Task prompt. In the listing below, count the lines containing the string "Amino". Reply with that number only.
(Stored data Opens)
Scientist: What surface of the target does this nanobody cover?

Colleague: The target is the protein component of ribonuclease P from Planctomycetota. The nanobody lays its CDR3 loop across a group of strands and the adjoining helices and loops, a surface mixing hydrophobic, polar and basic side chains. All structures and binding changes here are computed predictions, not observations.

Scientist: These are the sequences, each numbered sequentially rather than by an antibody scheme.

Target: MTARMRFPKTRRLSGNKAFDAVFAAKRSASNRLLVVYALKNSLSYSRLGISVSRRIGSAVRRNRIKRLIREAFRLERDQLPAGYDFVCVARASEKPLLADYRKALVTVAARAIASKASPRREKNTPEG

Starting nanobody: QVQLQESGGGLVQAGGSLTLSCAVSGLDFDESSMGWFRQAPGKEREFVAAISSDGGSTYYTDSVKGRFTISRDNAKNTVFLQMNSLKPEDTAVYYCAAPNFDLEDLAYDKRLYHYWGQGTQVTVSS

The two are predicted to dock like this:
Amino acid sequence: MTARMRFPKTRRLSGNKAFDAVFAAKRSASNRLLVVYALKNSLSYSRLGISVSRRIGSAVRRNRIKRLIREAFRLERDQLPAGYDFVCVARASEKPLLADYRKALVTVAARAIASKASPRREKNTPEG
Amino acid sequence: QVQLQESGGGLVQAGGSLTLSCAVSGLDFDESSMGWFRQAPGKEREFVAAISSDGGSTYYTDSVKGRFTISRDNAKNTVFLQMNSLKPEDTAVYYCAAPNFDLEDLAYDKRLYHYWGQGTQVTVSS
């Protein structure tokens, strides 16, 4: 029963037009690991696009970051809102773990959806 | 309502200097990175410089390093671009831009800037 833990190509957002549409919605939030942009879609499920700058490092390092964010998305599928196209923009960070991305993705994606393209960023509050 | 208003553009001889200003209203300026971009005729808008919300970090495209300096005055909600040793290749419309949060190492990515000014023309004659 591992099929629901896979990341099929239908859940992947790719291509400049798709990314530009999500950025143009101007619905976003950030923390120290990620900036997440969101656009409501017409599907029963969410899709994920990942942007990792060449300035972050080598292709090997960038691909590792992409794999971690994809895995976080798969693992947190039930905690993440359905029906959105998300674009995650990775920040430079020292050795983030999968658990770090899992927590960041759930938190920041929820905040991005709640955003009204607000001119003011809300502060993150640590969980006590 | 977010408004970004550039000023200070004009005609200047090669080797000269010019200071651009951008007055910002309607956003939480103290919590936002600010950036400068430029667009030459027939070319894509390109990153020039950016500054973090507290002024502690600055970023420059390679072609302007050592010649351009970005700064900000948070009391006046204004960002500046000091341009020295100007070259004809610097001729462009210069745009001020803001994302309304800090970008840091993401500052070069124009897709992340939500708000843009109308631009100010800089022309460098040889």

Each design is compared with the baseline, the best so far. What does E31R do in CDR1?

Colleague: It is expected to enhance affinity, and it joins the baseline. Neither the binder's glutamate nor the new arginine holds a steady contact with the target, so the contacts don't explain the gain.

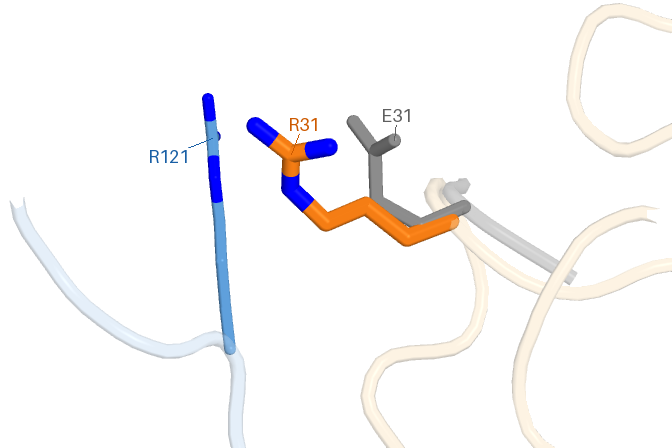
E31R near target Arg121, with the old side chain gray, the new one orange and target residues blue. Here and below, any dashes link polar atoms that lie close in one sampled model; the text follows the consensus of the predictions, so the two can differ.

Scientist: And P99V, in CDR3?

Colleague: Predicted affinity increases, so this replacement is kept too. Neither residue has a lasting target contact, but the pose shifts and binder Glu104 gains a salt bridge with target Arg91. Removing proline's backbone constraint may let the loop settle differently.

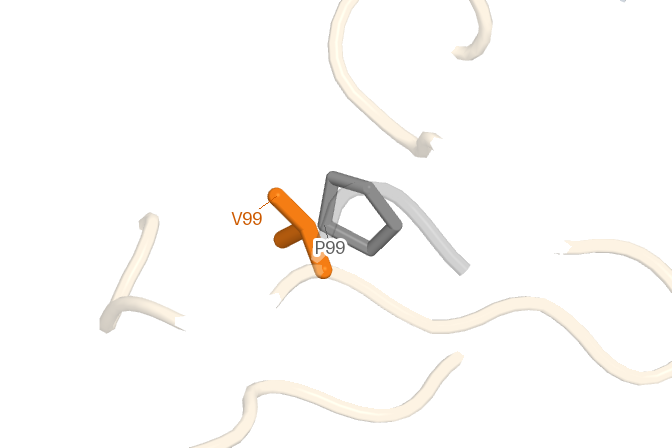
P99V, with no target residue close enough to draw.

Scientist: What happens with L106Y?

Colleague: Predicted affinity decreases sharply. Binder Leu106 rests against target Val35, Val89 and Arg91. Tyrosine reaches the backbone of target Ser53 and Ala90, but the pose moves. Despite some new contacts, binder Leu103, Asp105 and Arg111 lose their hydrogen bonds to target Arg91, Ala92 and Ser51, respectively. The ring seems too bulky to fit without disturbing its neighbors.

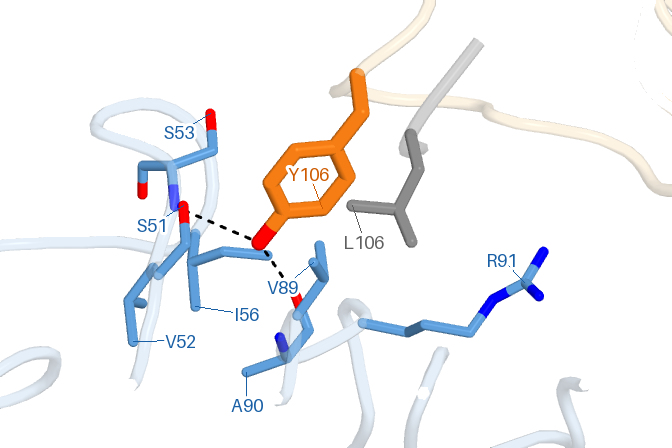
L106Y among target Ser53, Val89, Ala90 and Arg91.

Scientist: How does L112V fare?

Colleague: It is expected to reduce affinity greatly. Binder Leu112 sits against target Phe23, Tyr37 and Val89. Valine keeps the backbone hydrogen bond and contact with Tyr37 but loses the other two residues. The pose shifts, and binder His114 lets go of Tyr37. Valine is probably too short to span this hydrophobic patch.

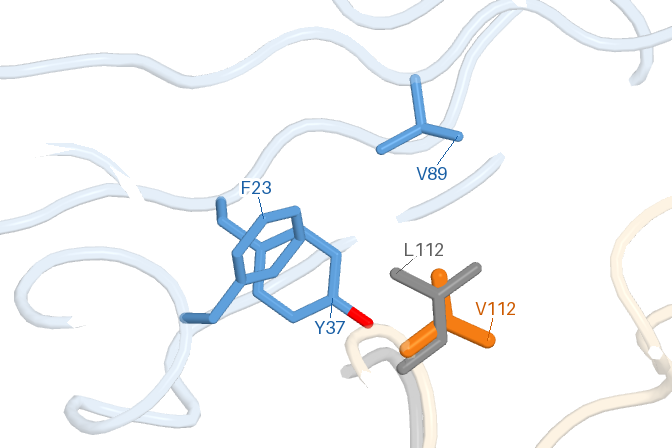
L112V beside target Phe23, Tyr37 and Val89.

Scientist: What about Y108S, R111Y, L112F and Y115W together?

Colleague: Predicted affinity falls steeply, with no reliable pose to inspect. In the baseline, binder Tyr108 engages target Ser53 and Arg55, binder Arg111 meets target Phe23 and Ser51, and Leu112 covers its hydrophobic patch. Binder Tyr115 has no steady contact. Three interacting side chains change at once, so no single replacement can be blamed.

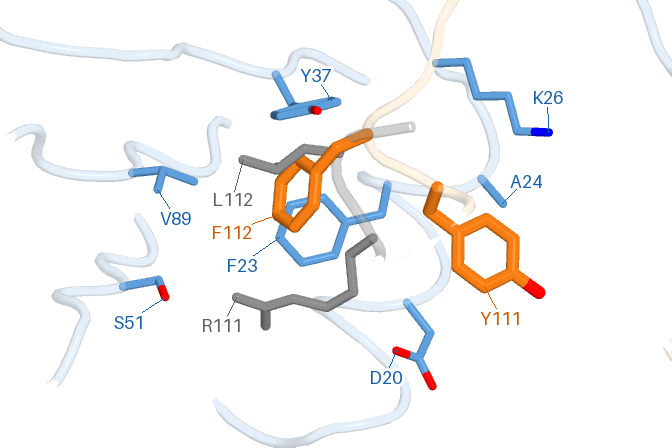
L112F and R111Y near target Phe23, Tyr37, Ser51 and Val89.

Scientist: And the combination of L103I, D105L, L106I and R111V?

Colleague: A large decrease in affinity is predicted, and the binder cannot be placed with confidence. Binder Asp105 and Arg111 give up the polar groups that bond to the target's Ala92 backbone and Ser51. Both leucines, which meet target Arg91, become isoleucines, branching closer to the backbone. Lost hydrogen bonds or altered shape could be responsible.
(Stored data Closes)
Answer. 2